An Australian marine engineering vessel is set to join the Australian Maritime Safety Authority’s fleet in time for the 2019 Australian summer holiday.
Key points:The Marine Engineering ship will join the ASSA’s shipyard fleet at a cost of $200mThe Australian Maritime Rescue and Search Agency (AMRSA) is looking for vessels that can respond to disastersThe shipyard, called the Larkin, will operate in a variety of roles from shipyard maintenance to rescue operationsThe vessel will join ASSA and the AMRSA’s fleet at the end of 2019, and will be based in Adelaide.
The vessel is designed to operate in two roles.

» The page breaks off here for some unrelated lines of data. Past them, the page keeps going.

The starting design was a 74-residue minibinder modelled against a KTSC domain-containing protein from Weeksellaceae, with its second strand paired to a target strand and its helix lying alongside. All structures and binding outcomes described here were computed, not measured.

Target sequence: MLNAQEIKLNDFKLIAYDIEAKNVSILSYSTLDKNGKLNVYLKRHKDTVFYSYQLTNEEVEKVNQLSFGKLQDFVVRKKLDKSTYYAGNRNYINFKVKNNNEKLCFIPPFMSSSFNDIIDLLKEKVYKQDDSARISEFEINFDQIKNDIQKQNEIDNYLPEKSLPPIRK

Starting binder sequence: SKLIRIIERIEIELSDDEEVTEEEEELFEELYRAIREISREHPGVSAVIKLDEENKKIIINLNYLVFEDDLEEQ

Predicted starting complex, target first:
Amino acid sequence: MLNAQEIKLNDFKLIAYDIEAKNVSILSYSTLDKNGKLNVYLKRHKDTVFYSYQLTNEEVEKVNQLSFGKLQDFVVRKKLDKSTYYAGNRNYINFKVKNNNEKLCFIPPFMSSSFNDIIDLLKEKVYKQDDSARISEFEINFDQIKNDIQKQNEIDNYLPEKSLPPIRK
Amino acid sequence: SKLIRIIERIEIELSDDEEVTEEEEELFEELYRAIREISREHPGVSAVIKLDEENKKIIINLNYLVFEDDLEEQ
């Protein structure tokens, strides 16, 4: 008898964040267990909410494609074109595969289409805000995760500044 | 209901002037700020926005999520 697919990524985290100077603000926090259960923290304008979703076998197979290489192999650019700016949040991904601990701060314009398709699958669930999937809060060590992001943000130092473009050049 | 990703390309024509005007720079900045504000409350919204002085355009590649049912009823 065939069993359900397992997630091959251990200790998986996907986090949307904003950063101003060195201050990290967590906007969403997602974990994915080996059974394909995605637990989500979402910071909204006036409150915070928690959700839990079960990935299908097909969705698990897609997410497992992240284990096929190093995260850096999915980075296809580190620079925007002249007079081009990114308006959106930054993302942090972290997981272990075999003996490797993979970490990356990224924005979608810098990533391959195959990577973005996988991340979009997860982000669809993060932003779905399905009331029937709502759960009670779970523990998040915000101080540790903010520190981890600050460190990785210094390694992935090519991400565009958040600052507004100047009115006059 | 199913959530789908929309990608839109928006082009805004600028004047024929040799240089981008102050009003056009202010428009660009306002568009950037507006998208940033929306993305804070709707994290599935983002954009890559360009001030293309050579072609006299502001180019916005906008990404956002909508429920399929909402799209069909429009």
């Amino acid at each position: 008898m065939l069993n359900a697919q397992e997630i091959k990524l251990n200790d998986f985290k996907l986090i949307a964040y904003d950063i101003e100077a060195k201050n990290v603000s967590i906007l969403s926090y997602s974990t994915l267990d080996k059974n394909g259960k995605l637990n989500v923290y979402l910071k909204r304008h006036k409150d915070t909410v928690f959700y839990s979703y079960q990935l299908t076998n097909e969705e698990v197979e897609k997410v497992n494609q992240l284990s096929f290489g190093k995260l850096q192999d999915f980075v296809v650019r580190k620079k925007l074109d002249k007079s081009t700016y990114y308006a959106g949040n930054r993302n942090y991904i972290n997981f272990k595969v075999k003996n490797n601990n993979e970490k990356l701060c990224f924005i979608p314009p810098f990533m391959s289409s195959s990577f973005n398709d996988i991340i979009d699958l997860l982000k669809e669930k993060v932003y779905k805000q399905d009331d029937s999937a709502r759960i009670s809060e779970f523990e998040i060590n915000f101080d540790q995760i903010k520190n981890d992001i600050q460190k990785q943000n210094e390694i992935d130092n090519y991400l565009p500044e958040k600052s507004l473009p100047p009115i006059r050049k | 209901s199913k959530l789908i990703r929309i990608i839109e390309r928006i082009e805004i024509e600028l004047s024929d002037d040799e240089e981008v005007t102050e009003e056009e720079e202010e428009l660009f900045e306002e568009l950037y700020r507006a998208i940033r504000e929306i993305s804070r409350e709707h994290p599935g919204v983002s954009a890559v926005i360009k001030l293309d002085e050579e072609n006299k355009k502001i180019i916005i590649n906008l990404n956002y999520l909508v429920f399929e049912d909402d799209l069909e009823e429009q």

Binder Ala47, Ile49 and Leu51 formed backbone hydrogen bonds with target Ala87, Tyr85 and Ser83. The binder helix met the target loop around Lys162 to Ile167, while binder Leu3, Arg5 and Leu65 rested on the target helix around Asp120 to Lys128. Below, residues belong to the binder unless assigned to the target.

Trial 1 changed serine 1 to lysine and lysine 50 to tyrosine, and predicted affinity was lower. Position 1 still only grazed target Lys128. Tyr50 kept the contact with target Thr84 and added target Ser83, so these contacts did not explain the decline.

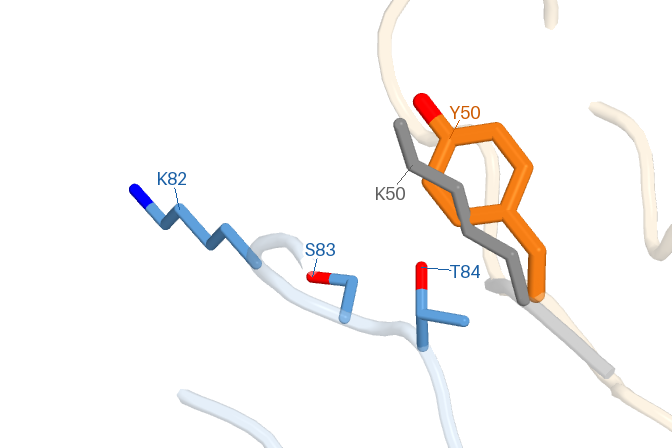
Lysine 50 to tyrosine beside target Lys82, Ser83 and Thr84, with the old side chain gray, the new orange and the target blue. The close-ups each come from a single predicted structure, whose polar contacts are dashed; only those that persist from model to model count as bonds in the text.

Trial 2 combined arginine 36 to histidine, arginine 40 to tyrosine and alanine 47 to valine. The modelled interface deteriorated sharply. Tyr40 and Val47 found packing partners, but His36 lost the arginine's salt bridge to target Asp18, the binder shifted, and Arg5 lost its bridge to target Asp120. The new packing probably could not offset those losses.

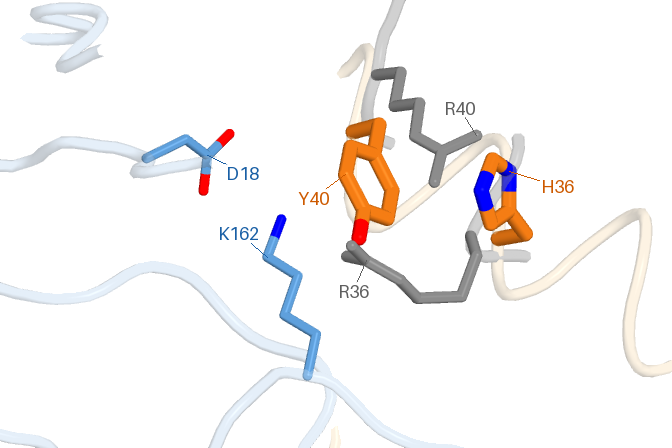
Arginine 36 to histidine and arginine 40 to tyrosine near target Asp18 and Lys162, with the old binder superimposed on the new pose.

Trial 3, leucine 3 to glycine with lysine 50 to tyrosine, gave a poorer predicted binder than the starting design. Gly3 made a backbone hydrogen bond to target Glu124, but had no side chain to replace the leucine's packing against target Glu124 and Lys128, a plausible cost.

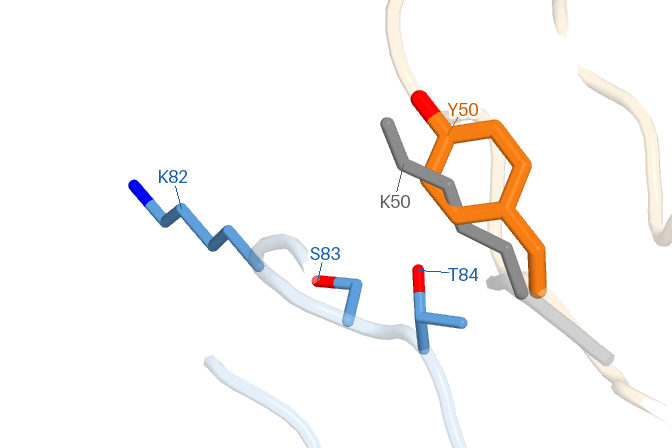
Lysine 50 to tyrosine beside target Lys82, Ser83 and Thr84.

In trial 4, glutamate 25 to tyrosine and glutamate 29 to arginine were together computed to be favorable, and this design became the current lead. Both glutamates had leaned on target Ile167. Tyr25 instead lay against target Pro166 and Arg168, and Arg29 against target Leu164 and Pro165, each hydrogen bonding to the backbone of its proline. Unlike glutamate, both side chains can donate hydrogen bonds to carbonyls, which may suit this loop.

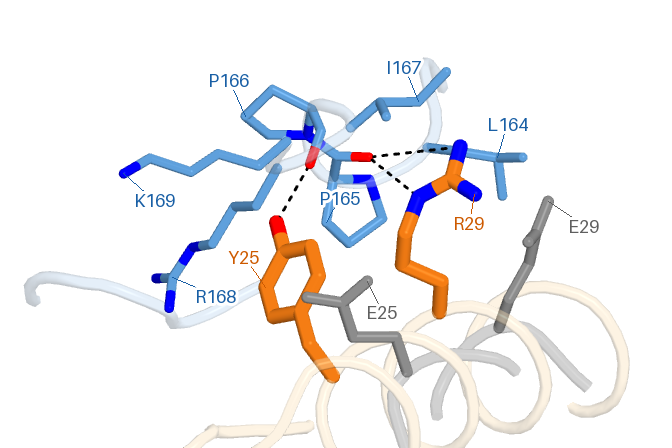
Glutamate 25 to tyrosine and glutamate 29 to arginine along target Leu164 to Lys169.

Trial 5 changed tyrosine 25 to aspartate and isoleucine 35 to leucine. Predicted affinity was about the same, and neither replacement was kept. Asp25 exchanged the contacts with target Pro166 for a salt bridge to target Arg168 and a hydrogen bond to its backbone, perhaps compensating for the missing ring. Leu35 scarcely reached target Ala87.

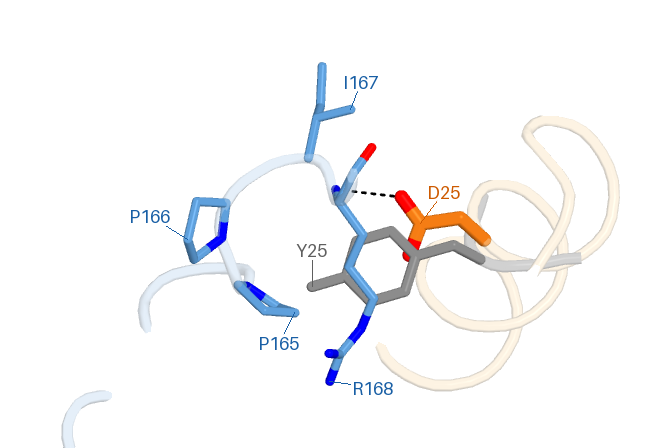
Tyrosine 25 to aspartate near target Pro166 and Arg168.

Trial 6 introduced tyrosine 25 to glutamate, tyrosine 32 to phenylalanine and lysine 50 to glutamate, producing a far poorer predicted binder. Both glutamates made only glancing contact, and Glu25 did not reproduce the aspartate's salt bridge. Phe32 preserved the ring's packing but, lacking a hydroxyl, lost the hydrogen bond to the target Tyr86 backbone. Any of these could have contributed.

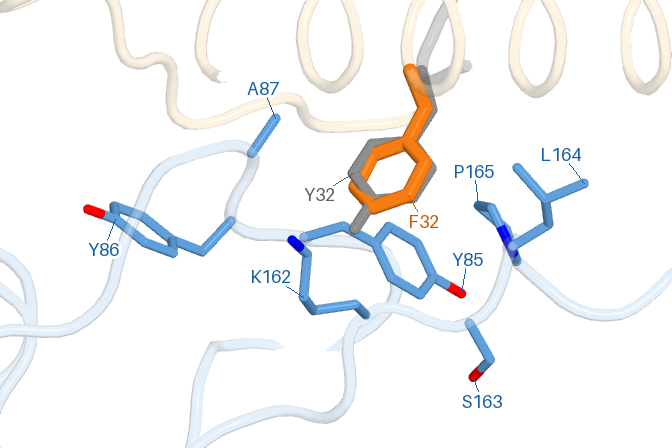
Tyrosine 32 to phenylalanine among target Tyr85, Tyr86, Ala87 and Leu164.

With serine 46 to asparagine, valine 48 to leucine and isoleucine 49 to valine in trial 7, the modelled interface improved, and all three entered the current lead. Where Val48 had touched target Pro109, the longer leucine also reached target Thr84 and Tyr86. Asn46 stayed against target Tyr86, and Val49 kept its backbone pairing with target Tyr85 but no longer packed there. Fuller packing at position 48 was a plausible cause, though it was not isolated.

The first is to perform maintenance of the ASsa’s ships.
The second is to rescue vessels.
The Australian Navy has also been looking for a replacement for the ageing Larkins, and is working with the AMSSA on a feasibility study for a second ship.
The AMSSM is looking to hire vessels that have proven their capability in both the maritime and rescue operations.
“The Maritime Rescue Team is looking at a number of candidates for the second vessel,” said Kevin Larkin, AMSSC vice president of ship operations.”[We are] hoping that these applicants will provide us with the capabilities we need to respond to an emergency situation and to the rescue mission.”
The first vessel will be the Larkson, which will be used for both maritime rescue and shipyard work.
“It’s a very well-established vessel,” Mr Larkin said.
“We know what the LARKIN is about, so we’re really excited about it.”
The AMSA will have the option of using a smaller, less powerful vessel called the Australian Shipbuilding Corporation (ASC) or a more powerful vessel like the BIS, which is currently operating at sea in the Gulf of Carpentaria.
Mr Larkin says that the AMSA has been keen to get the Larchin out to sea and that it is a good fit for the AMSAA.
“There are a number boats that are capable of carrying out both rescue and maintenance,” he said.”[The Larchins] have a number more capabilities and the ASA has a capability to be able to go back and do some additional work and help out on the rescue missions.”